Dataset entries:
⟨

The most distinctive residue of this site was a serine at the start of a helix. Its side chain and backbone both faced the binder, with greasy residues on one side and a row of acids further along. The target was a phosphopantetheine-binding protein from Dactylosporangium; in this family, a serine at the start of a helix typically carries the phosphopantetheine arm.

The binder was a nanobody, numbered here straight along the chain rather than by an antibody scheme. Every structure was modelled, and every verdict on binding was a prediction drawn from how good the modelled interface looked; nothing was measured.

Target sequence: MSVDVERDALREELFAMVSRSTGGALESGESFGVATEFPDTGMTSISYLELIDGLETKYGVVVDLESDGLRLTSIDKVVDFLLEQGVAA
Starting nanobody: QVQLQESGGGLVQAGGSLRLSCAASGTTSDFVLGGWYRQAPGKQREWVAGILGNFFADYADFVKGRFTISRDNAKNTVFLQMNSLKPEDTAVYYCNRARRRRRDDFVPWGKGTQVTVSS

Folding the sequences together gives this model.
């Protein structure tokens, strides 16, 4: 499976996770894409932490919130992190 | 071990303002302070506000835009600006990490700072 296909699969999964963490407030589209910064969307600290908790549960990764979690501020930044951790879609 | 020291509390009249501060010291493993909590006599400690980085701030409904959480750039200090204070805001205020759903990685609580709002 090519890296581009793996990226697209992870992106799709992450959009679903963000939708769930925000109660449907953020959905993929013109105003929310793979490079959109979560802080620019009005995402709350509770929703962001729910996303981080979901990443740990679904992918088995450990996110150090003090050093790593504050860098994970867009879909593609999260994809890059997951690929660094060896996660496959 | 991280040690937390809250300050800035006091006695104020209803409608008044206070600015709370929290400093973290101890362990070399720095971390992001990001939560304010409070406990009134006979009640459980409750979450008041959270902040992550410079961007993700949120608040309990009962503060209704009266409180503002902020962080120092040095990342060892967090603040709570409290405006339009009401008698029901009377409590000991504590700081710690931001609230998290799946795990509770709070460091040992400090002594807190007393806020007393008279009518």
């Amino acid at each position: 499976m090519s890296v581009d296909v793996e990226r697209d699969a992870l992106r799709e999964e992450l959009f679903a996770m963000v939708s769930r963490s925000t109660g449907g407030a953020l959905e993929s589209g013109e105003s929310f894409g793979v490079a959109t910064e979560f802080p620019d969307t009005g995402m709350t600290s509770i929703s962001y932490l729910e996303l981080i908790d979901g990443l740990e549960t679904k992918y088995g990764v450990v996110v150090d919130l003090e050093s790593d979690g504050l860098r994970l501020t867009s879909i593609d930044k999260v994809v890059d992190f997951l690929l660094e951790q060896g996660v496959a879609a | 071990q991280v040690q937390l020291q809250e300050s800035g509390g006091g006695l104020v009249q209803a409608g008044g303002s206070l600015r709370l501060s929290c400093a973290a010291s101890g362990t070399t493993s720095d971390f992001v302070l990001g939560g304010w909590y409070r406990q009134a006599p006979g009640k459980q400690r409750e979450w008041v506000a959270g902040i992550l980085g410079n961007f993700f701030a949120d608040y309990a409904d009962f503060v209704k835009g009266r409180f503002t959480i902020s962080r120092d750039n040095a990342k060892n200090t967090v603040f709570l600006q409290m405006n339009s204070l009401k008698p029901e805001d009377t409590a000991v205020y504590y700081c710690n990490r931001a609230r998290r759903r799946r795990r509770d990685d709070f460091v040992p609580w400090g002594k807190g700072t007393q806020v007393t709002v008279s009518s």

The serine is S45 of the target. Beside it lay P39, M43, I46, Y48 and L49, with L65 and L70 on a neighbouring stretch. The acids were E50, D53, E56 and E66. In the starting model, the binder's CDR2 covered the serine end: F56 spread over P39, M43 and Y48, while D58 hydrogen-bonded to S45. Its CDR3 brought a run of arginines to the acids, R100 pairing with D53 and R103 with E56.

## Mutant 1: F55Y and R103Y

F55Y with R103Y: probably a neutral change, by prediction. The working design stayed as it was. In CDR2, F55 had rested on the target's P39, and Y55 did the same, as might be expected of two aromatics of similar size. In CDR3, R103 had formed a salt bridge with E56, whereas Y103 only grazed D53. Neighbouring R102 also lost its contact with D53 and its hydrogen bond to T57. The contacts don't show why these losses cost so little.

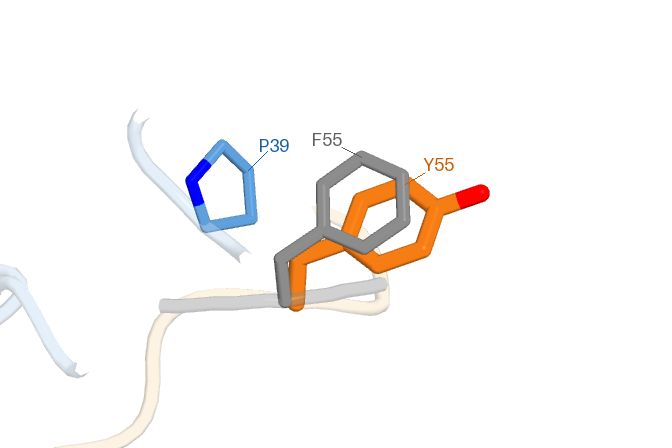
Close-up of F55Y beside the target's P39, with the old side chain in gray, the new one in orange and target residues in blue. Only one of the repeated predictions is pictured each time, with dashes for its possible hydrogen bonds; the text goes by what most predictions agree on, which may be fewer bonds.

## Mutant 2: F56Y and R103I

⟩
⟨

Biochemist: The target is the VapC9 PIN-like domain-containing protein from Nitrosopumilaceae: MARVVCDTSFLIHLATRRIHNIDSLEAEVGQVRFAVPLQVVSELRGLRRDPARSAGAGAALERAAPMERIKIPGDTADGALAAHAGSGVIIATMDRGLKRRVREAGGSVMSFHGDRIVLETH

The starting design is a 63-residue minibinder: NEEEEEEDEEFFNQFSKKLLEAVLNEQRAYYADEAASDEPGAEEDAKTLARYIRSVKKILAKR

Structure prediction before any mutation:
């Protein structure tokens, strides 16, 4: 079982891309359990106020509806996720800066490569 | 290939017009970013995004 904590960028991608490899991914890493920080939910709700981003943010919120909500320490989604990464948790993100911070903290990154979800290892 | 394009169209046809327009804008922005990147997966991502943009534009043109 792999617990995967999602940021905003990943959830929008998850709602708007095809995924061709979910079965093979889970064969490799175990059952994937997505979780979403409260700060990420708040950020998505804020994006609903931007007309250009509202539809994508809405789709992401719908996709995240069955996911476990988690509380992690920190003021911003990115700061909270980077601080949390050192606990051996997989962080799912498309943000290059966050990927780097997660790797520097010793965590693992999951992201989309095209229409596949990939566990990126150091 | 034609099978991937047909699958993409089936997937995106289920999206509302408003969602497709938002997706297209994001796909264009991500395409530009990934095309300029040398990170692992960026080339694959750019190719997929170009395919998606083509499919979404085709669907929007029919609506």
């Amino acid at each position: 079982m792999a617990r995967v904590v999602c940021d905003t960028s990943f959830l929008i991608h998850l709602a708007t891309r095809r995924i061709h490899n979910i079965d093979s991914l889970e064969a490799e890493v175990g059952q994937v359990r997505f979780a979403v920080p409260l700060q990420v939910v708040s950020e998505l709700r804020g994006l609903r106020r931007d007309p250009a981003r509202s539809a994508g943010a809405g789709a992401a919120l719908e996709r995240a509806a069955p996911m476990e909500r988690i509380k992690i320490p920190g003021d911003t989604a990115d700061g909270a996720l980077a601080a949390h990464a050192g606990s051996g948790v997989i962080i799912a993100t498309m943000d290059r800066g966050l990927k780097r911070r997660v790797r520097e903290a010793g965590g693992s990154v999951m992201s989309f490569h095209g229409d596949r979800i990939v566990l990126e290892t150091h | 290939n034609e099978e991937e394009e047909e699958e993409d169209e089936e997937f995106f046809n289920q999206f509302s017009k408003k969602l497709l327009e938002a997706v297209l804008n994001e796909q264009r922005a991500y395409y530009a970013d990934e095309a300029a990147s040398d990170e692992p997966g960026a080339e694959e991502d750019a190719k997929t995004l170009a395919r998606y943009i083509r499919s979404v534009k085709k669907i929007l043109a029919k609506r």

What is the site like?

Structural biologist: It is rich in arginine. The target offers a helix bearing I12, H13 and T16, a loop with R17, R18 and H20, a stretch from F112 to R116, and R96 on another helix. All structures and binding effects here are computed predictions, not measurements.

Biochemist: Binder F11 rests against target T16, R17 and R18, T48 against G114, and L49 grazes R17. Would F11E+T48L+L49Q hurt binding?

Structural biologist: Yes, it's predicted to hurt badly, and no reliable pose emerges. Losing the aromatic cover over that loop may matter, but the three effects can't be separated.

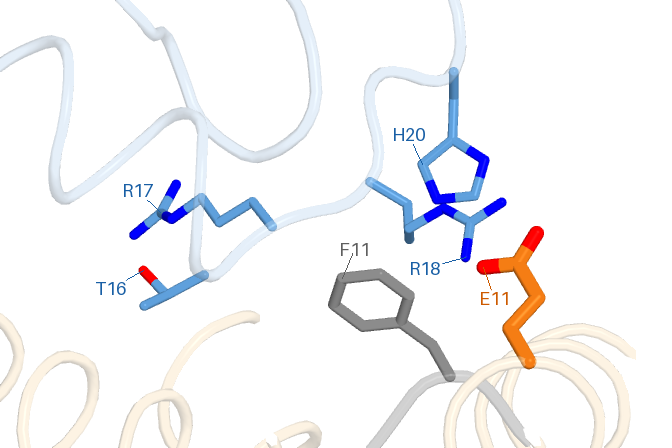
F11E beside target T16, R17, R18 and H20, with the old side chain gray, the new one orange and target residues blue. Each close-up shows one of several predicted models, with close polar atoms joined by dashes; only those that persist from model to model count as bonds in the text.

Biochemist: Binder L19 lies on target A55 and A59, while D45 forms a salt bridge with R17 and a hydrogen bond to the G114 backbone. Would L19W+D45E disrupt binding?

⟩

What is expected: Send back an exact copy of only the lines from the line with "What is the site like?" up to and including the line with "Structural biologist: It" in the data above.

Response to the exercise:
What is the site like?

Structural biologist: It is rich in arginine. The target offers a helix bearing I12, H13 and T16, a loop with R17, R18 and H20, a stretch from F112 to R116, and R96 on another helix. All structures and binding effects here are computed predictions, not measurements.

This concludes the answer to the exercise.